▶ **TASK ITEM**
Copy word for word the lines of the records below, beginning at the one with "## Trial 1: I57L/F102M/F104Y" and finishing at the one with "## Trial 2: I29L", ends included, but none of the pictures.

RECORDS FOR THIS TASK Start Marker

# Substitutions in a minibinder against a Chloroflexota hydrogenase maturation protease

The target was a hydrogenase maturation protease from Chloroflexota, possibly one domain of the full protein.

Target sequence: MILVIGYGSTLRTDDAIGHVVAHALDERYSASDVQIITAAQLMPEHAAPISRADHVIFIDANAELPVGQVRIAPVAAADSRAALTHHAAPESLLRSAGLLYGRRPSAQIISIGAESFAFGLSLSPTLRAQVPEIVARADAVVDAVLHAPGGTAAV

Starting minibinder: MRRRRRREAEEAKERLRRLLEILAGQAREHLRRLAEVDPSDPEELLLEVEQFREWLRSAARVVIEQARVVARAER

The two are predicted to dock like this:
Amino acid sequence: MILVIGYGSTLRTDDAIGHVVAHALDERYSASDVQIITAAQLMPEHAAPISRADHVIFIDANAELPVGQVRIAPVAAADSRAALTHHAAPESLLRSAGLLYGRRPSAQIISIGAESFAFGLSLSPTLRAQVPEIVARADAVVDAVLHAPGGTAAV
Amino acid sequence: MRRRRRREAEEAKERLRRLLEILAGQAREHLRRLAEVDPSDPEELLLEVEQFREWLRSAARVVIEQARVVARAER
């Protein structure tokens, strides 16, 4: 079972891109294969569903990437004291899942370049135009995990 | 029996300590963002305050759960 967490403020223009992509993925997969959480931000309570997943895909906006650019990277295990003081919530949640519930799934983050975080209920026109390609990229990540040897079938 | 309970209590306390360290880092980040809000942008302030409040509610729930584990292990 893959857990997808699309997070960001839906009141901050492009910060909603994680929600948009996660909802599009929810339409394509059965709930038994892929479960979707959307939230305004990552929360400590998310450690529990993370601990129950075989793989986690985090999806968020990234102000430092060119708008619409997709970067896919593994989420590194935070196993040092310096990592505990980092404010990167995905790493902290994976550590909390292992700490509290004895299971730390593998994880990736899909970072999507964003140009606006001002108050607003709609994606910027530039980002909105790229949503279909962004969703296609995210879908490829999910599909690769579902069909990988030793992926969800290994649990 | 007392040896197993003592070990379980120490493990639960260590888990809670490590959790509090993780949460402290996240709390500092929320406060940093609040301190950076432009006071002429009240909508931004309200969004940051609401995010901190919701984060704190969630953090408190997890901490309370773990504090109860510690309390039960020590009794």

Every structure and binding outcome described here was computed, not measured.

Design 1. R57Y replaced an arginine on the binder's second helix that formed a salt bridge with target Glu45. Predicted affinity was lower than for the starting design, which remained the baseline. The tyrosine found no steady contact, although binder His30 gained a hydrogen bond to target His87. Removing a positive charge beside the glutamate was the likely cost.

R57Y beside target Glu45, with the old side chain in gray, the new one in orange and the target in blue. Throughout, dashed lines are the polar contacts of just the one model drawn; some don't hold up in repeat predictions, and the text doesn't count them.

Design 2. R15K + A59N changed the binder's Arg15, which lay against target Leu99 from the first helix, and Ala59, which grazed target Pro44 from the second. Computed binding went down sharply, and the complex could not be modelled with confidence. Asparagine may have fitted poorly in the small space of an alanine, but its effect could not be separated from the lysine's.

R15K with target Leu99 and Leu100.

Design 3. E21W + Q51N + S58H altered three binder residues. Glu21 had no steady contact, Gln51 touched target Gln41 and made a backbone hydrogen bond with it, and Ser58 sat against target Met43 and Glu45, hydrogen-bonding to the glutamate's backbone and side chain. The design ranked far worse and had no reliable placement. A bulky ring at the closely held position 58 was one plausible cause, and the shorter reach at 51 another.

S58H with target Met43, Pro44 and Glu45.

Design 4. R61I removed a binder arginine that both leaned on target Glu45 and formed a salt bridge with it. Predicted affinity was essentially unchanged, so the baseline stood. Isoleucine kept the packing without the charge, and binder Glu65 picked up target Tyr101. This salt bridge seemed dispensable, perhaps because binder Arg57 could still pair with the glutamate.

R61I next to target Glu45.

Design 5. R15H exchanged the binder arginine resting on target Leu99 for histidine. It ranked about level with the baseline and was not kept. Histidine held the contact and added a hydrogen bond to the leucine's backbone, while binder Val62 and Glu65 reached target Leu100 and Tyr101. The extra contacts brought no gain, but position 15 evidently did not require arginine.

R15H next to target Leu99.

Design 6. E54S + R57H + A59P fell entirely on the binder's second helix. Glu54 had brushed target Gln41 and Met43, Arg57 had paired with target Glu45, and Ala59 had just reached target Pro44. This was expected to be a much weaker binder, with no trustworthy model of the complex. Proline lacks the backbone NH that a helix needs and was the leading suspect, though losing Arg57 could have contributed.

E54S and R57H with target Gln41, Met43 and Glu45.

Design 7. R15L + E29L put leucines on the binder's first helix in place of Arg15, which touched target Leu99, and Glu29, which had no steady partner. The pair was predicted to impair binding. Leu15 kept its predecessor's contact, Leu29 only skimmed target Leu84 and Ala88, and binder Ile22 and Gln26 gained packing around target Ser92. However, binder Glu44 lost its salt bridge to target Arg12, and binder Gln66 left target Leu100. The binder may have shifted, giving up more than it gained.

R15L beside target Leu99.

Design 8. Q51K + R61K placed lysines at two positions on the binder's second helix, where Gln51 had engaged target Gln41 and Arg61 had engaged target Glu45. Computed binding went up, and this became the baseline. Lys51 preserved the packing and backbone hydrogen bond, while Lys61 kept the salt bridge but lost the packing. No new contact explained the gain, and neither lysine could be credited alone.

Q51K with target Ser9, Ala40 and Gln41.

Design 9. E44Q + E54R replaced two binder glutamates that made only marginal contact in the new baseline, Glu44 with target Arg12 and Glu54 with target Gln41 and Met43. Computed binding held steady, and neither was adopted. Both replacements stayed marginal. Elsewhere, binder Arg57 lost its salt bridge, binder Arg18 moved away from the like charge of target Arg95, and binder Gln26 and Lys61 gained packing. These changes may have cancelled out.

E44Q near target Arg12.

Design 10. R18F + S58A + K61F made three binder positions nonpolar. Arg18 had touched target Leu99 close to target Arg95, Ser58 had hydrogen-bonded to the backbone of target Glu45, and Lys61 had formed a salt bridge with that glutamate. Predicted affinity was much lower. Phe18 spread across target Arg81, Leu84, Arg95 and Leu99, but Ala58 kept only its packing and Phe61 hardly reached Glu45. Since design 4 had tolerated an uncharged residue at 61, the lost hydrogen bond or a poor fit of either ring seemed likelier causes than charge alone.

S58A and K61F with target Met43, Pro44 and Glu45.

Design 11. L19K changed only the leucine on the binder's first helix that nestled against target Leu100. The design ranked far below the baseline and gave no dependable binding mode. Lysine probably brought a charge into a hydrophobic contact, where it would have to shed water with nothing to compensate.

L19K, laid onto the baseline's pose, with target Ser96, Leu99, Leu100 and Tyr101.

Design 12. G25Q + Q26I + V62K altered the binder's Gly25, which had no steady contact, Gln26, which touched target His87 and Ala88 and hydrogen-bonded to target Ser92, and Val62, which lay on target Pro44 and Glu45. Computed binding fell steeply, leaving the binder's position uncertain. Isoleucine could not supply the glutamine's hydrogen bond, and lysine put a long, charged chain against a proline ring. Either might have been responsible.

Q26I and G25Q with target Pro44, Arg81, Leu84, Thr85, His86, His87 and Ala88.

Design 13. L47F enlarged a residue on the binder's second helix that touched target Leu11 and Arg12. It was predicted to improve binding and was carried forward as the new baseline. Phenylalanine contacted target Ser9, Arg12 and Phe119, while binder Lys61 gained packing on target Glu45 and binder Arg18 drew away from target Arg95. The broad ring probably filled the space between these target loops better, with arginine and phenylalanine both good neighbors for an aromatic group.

RECORDS FOR THIS TASK End Marker
RECORDS FOR THIS TASK Start Marker

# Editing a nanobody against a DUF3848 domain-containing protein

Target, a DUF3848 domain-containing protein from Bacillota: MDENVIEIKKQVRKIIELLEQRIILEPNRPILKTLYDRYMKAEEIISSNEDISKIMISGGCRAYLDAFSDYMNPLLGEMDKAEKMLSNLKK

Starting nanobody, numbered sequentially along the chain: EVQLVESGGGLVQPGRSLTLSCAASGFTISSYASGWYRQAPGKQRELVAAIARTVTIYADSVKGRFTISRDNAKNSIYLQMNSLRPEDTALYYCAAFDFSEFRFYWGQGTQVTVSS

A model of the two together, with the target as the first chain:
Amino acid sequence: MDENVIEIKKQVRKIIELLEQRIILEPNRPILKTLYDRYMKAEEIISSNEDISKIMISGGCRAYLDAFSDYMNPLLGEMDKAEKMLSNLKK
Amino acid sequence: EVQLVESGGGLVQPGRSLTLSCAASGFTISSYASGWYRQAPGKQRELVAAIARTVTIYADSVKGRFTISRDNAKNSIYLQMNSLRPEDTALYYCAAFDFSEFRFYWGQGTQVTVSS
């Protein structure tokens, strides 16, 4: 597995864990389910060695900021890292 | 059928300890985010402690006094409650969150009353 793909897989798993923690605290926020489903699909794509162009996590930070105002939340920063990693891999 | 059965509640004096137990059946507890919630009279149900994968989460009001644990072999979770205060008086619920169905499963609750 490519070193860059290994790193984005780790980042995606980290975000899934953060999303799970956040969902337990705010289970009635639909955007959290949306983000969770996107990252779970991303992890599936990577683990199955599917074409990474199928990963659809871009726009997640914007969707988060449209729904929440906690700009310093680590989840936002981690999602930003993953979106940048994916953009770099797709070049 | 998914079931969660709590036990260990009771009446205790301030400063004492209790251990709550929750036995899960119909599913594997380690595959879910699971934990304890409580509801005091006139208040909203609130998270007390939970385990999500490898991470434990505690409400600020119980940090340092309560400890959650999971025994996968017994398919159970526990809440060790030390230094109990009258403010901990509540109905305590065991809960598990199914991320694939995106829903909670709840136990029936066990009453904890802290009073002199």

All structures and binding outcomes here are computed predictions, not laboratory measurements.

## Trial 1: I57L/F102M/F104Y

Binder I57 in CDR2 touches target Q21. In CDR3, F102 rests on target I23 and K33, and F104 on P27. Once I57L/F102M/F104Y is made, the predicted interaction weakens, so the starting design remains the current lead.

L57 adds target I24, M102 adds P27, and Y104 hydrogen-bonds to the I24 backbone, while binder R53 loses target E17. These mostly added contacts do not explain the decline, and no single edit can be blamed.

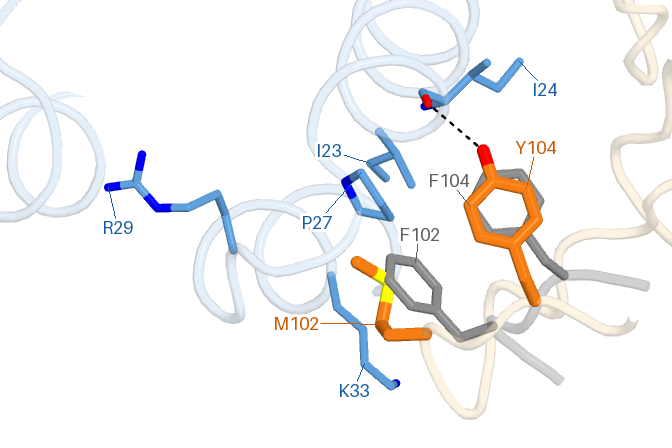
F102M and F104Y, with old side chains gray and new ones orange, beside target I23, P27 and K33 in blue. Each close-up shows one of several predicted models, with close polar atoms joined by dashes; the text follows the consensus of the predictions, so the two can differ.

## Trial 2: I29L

RECORDS FOR THIS TASK End Marker

▶ **EXERCISE RESULT**
## Trial 1: I57L/F102M/F104Y

Binder I57 in CDR2 touches target Q21. In CDR3, F102 rests on target I23 and K33, and F104 on P27. Once I57L/F102M/F104Y is made, the predicted interaction weakens, so the starting design remains the current lead.

L57 adds target I24, M102 adds P27, and Y104 hydrogen-bonds to the I24 backbone, while binder R53 loses target E17. These mostly added contacts do not explain the decline, and no single edit can be blamed.

F102M and F104Y, with old side chains gray and new ones orange, beside target I23, P27 and K33 in blue. Each close-up shows one of several predicted models, with close polar atoms joined by dashes; the text follows the consensus of the predictions, so the two can differ.

## Trial 2: I29L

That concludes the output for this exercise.